In the future I would ask the Ophthalmologist to measure my eye pressure. I would ask them to image blood flow to the eyes. Maybe they could explain why the right eye goes out, but not the left. But what will these measurements really yield, besides data about a problem that can't be solved.

An Ophthalmologist should be knowledgeable about neurologic conditions involving optical nerves including nystagmus, migraine auras, ischemic stroke, sinus tachycardia, etc. The problem with doctor’s “specializing” in anything, is they become willfully unaware of important peripheral information, which would allow them to assist a patient who comes in with a complex problem. “Not my Specialty” is a tactic doctors use to avoid helping patients when symptoms don't have an simple solution.

Why isn't medicine treated the same as other professions? When one goes to the mechanic, and the mechanic cannot find a problem with the car, the mechanic doesn’t charge you for not helping you. When you go to a lawyer for help with a standard legal issue, unless the lawyer wins the case, they don’t get paid. But when you go to a doctor you are expected to pay in full – even when they decide not to help you.

Wednesday, April 3, 2013

“Remember to spay and neuter your poor” and other advice from StephenColbert

“Remember to spay and neuter your poor!”

“Why don’t we put up a prescription booth. Just grab as many pills as you can in 30 seconds. Who knows? One of them might cure you. The others might get you high.”

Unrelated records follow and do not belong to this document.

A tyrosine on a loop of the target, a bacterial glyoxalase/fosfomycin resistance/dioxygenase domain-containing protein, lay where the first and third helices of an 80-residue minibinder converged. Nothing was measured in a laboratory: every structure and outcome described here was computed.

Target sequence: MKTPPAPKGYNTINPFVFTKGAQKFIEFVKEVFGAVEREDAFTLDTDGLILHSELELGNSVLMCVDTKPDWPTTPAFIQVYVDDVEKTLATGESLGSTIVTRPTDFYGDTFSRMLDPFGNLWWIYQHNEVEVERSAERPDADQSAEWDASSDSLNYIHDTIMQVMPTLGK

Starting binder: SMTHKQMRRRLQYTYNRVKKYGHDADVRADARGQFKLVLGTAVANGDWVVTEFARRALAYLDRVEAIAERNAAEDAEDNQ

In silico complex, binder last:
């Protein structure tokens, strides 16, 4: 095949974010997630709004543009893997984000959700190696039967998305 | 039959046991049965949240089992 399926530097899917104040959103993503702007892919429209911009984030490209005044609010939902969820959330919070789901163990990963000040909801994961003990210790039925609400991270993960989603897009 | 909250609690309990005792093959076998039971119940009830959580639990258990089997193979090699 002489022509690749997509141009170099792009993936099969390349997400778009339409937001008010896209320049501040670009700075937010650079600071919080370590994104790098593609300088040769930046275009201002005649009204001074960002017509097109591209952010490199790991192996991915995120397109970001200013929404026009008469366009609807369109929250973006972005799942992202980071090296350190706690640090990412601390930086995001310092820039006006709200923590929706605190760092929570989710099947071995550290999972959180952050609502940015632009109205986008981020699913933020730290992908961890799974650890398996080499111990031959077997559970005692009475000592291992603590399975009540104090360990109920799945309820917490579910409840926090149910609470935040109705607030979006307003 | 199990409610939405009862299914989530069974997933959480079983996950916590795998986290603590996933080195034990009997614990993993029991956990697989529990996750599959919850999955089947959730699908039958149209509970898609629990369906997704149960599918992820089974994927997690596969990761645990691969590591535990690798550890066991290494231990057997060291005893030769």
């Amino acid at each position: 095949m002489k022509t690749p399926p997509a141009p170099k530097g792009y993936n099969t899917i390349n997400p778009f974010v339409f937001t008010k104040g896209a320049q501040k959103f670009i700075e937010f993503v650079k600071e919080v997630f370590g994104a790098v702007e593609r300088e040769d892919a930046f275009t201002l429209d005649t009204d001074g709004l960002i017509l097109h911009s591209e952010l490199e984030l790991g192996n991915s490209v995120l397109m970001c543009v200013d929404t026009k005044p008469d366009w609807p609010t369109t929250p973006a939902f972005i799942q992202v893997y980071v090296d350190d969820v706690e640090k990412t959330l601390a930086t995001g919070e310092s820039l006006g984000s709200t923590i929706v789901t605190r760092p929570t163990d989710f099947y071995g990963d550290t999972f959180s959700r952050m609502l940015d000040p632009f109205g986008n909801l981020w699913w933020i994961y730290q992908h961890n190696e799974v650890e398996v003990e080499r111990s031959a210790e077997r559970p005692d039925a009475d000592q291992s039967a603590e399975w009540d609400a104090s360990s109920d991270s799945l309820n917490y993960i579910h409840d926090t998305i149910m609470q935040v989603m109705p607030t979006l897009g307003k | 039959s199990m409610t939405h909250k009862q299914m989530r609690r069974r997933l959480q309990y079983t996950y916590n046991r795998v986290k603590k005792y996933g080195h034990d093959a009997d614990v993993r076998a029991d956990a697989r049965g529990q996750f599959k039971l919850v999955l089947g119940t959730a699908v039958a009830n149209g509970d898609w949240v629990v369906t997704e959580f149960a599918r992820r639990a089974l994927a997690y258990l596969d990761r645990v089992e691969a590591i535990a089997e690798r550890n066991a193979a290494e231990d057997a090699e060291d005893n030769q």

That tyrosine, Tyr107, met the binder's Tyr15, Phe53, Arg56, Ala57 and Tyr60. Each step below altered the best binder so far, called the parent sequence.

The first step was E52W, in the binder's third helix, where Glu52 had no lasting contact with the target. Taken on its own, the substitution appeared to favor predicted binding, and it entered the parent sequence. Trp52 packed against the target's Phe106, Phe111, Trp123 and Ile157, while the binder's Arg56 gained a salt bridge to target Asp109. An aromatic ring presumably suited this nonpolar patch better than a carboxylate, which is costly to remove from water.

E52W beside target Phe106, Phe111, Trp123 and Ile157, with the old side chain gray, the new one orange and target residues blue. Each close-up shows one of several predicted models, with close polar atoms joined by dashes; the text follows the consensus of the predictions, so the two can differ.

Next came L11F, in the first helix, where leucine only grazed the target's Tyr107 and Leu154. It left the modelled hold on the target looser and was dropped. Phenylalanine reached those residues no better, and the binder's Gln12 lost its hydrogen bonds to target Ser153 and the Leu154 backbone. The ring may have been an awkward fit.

A couple of bombshells this week from Stephen Colbert. After laughing I felt alarmed at the truth in these observations. In the first statement, you can replace "poor" with "sick" and it still makes sense. In America, those that lose their health typically lose their job and health insurance at the same time. This triple whammy is common. That’s partly why SSI offices are filled with those who have lost the ability to care for themselves, or to get the medical care they need. The other reason is the baby boomer generation is now at the age where neuro-psych afflictions tend to become disabling among those carrying the genes.

The second statement reflects the attitude about pills among American doctors, particularly those treating neuro psych patients. Many such patients take 40 or 60 pills daily. Typically doctors aren’t aware of counter-indications, so it is important for individuals to research the latest info re: which pills cannot be taken together, or by patients with a particular diagnosis. Genetics also plays a role in whether medication will be effective – or create significant problems. So discuss with family members with the same diagnoses. Fatalities and serious conditions resulting from pill toxicity are not uncommon - they show up on records and death certificates as Myocardial Infarction (heart failure), liver failure, kidney failure, etc. Unfortunately pill incompatibility, pharma-toxicology risks, and the role of genetics is not discussed between doctors and their patients.

I hope Colbert continues to draw attention to these issues. Maybe humor is the best way to draw people toward a constructive dialogue.